It means that they wrote it in their private capacity, representing themselves, not the DI. It means that the book represents only the opinions of those particular fellows, not necessarily of other fellows, or even of the majority of fellows; and it certainly does not represent the institutional policy of the DI – which is what we were talking about. You denied that the institutional policy of the DI in 2005 was what it is in fact was, and you did it by appealing to a book which some DI fellows wrote, in their private capacity, for another publisher, in 1999. That’s a materially misleading representation of the situation. My description of the DI position on mandating ID in 2005 was accurate. Yours was an invention.
First, the book never mentions anything called “ID creationism”, so you’re filtering its words through your interpretive lens. Second, the book clearly distinguishes “intelligent design theory” from “creationism”, in section 6. The point of section 6 is that this distinction means that the Edwards ruling does not apply to ID theory – which means that, in principle, ID theory could be taught in science class without constitutional violation.
Does it follow that because ID theory can be taught constitutionally, that it must be mandated? I don’t see that. I think the point is that if it produces better science education (as the authors thought it would), that’s a legitimate secular goal. I think the book is encouraging school boards who are thinking of including some discussion of ID not to be afraid of doing so on legal grounds. In retrospect, that advice was not so great, since an actual court did not accept the distinction made in section 6. But it was a plausible distinction in 1999 and the authors had the right to point out the legal possibilities.
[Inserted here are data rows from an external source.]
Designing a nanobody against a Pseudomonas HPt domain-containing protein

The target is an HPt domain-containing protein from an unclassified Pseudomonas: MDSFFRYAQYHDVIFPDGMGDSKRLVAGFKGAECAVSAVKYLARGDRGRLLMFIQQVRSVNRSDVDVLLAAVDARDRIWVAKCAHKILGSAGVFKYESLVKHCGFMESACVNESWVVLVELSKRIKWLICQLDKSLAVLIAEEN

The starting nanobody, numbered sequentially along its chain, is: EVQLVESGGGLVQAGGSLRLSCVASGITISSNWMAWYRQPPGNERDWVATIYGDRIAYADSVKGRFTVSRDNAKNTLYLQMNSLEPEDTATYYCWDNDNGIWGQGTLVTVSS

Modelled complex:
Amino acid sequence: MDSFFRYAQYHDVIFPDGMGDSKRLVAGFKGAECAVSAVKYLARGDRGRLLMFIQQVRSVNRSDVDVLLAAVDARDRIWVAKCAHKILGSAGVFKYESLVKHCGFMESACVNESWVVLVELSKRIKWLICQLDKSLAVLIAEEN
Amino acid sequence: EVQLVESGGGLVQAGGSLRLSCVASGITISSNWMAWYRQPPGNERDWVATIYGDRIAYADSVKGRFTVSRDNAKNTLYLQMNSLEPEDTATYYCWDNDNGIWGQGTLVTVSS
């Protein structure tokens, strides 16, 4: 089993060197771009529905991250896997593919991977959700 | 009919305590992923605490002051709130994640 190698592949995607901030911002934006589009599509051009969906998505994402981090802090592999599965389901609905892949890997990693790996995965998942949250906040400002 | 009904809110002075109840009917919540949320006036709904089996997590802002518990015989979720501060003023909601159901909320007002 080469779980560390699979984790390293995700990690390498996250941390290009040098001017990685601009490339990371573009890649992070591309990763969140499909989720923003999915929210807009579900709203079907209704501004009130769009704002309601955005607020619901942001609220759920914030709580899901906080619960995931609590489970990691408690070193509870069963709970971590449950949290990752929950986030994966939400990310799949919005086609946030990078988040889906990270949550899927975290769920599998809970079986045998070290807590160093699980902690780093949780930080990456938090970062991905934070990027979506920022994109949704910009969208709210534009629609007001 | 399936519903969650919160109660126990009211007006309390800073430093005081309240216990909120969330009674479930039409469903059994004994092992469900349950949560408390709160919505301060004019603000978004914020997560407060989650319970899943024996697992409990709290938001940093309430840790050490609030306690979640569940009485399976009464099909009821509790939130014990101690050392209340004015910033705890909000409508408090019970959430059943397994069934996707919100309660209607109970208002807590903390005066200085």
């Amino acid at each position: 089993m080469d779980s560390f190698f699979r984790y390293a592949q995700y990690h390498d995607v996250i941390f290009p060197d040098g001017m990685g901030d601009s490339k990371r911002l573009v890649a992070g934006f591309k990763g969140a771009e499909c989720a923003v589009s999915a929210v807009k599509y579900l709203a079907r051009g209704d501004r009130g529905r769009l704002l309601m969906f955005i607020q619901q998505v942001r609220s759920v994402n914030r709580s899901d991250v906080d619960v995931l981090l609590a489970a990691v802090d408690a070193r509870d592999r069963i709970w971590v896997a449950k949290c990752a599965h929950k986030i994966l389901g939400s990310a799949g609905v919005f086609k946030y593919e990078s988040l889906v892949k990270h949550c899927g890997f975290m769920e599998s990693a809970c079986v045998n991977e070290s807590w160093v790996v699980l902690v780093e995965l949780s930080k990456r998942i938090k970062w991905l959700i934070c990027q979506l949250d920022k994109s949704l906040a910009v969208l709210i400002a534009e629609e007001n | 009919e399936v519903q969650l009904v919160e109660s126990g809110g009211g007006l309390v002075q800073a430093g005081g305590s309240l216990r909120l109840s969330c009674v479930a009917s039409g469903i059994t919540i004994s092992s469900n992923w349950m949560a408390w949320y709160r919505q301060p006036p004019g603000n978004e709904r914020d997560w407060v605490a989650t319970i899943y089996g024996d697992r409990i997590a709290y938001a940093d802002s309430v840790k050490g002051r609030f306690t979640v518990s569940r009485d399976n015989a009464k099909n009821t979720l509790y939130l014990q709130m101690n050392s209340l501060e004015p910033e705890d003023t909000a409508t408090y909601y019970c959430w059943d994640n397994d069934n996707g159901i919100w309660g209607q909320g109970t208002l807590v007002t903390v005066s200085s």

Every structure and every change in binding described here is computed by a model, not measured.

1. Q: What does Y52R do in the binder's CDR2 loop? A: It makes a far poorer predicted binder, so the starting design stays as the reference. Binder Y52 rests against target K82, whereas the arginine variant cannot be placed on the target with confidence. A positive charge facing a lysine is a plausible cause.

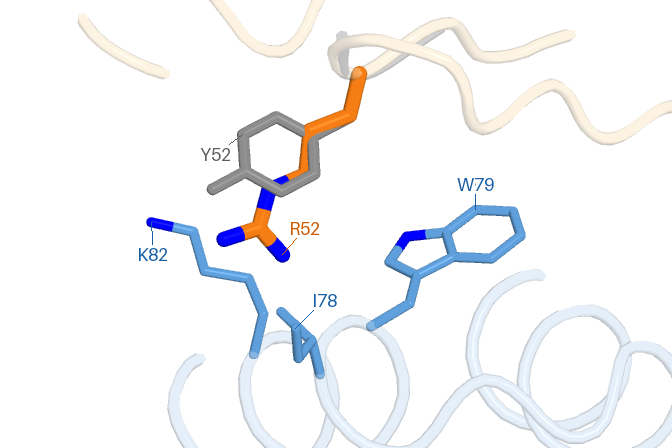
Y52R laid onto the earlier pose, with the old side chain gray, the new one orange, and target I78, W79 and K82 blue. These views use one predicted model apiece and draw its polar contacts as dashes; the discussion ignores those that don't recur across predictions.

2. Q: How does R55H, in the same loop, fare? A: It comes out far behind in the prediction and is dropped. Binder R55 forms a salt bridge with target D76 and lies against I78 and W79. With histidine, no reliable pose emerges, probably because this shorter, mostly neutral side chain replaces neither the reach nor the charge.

You’re distorting the situation. Behe etc. were not there advocating that school boards should mandate ID. They were there to defend the idea of the theory of intelligent design, as a non-Bible-based enterprise appropriate to be talked about in science class. Behe talked about flagella etc. Scott Minnich did the same. They were trying to make clear the distinction between ID and creationism. They were using the opportunity to generate some positive public awareness. It largely backfired. But their presence didn’t alter the DI’s steady rejection of the Dover Board’s policy.
Nothing in the Dover 4-paragraph statement referred to “ID Creationism” or endorsed it. The theory of intelligent design was mentioned. And as the rest of your post trails off in more ravings about “ID Creationism”, which neither Cooper nor Discovery urged Dover to teach, I’ll stop here.